For more than thirty years prior to his death in 1948 J. P. Ewin was recognized nationally as a successful engineer and building contractor. He held executive positions with many prominent firms and was primarily responsible for the construction of a number of large office buildings, sports arenas and dock facilities in the southeastern part of the United States.

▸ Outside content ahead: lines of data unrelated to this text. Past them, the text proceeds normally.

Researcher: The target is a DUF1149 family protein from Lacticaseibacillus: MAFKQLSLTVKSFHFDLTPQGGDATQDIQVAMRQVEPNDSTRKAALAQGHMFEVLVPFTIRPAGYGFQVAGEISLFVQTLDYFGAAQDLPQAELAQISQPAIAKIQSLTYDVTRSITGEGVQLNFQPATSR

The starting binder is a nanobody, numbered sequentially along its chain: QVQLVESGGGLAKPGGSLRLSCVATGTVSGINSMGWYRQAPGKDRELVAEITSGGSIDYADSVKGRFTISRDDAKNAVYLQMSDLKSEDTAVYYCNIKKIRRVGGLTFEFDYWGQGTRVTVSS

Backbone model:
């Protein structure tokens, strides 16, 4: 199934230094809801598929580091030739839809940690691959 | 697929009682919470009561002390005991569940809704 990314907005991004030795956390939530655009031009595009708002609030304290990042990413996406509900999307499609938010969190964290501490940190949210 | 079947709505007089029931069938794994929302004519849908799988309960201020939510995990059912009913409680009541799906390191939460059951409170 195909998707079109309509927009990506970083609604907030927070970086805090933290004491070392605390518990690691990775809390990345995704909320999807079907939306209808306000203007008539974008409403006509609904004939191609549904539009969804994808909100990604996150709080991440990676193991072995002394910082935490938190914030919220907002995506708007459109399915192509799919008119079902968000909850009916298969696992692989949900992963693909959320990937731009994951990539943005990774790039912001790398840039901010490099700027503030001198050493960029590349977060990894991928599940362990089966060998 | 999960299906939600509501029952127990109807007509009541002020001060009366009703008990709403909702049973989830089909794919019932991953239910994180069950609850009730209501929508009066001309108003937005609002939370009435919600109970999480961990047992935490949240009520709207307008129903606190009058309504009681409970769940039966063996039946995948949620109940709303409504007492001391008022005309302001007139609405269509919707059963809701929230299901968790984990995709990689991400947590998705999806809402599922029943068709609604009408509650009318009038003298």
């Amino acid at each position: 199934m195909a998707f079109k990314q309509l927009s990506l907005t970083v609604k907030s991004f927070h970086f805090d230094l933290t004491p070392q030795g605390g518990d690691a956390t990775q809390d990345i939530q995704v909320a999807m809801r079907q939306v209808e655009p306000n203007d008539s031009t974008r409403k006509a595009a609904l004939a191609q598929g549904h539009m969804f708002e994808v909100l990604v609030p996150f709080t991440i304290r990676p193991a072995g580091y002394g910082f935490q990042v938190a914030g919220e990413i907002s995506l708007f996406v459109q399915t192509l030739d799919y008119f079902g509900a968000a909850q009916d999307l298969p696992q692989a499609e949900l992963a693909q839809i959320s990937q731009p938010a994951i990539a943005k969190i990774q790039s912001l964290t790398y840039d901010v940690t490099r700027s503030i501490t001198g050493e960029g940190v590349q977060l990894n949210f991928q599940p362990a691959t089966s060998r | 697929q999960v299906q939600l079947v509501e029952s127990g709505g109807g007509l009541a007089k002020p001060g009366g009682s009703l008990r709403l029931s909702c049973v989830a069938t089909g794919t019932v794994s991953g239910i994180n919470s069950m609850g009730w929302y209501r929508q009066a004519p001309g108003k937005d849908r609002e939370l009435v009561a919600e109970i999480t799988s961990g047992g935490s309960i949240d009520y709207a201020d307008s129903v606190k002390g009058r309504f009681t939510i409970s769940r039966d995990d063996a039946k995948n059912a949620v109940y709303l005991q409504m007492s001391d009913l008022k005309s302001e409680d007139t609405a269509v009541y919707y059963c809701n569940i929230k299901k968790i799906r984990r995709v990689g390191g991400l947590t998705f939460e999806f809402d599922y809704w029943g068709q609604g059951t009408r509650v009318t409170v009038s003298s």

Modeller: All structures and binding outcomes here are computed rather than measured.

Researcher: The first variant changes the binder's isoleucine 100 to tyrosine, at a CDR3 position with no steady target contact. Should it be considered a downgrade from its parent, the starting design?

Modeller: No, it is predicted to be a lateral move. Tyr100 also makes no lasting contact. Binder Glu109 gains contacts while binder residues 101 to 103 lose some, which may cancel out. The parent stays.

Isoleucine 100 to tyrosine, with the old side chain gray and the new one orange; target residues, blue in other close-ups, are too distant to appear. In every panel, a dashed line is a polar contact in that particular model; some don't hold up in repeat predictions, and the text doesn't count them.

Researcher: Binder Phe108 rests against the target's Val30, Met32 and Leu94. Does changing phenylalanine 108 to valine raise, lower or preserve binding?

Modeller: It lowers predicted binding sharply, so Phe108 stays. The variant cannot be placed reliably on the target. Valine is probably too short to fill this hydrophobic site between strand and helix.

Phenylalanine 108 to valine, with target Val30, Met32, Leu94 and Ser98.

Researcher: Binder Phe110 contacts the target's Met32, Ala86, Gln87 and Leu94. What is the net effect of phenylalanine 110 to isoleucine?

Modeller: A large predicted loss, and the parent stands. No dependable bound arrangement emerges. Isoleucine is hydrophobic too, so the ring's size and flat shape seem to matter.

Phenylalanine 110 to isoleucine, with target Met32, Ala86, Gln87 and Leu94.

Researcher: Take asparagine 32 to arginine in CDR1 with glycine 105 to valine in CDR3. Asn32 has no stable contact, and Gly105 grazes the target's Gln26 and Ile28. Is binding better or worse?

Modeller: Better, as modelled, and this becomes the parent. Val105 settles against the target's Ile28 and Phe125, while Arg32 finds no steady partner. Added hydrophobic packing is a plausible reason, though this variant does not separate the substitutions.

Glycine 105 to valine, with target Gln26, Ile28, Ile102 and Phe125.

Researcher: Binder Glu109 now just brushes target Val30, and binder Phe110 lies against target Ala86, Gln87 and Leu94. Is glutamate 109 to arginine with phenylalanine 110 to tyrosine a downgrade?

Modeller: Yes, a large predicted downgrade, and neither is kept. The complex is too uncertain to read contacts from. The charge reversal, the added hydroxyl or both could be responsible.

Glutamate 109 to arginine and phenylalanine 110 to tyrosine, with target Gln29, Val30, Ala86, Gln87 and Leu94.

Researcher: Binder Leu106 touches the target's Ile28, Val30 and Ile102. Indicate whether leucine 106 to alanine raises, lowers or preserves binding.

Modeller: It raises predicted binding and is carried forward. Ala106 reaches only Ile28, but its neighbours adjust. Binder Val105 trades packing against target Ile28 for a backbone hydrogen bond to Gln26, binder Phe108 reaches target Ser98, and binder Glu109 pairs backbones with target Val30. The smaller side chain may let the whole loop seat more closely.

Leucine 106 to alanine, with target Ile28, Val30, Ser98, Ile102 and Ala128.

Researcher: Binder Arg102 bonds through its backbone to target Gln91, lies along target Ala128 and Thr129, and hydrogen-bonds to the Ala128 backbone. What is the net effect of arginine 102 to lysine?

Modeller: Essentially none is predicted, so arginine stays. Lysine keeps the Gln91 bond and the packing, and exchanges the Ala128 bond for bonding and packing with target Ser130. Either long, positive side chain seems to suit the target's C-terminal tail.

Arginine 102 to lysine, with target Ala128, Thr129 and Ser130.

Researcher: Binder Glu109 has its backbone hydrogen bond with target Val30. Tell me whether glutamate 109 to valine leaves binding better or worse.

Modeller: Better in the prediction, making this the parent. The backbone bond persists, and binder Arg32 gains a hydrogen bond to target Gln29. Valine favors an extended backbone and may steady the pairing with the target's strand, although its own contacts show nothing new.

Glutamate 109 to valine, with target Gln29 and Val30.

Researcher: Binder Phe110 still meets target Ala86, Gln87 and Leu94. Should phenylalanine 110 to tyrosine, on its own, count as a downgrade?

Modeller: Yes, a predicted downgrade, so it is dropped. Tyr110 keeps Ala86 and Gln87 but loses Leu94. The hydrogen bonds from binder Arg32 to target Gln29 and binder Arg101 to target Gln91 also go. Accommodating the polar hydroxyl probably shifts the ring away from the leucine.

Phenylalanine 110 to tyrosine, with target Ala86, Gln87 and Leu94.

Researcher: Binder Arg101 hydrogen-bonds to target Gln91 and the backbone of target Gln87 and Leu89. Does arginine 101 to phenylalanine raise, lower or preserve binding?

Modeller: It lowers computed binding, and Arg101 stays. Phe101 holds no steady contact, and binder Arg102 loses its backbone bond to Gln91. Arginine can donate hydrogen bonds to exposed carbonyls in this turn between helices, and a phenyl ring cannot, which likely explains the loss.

He had rendered services to various clients in Latin America.

J. P. Ewin was president of Southern Industries Corporation, which was incorporated on January 2, 1946, as a holding company for a number of subsidiary companies, one of which was J. P. Ewin, Inc., organized on March 15, 1946, with J. P. Ewin as its president, for the purpose of engaging in engineering and construction work.

After the death of J. P. Ewin and on March 1, 1950, the name of J. P. Ewin, Inc., was changed to Ewin Engineering Corporation without any change being effected in the nature of its business.

Ewin Engineering Corporation continued as a wholly-owned subsidiary of Southern Industries Corporation until February 1, 1954, when Southern Industries Corporation sold all of the common stock of Ewin Engineering Corporation then issued and outstanding to Alabama Equipment Company, an Alabama corporation of which the respondent David Gregory Volkert was the president and principal stockholder.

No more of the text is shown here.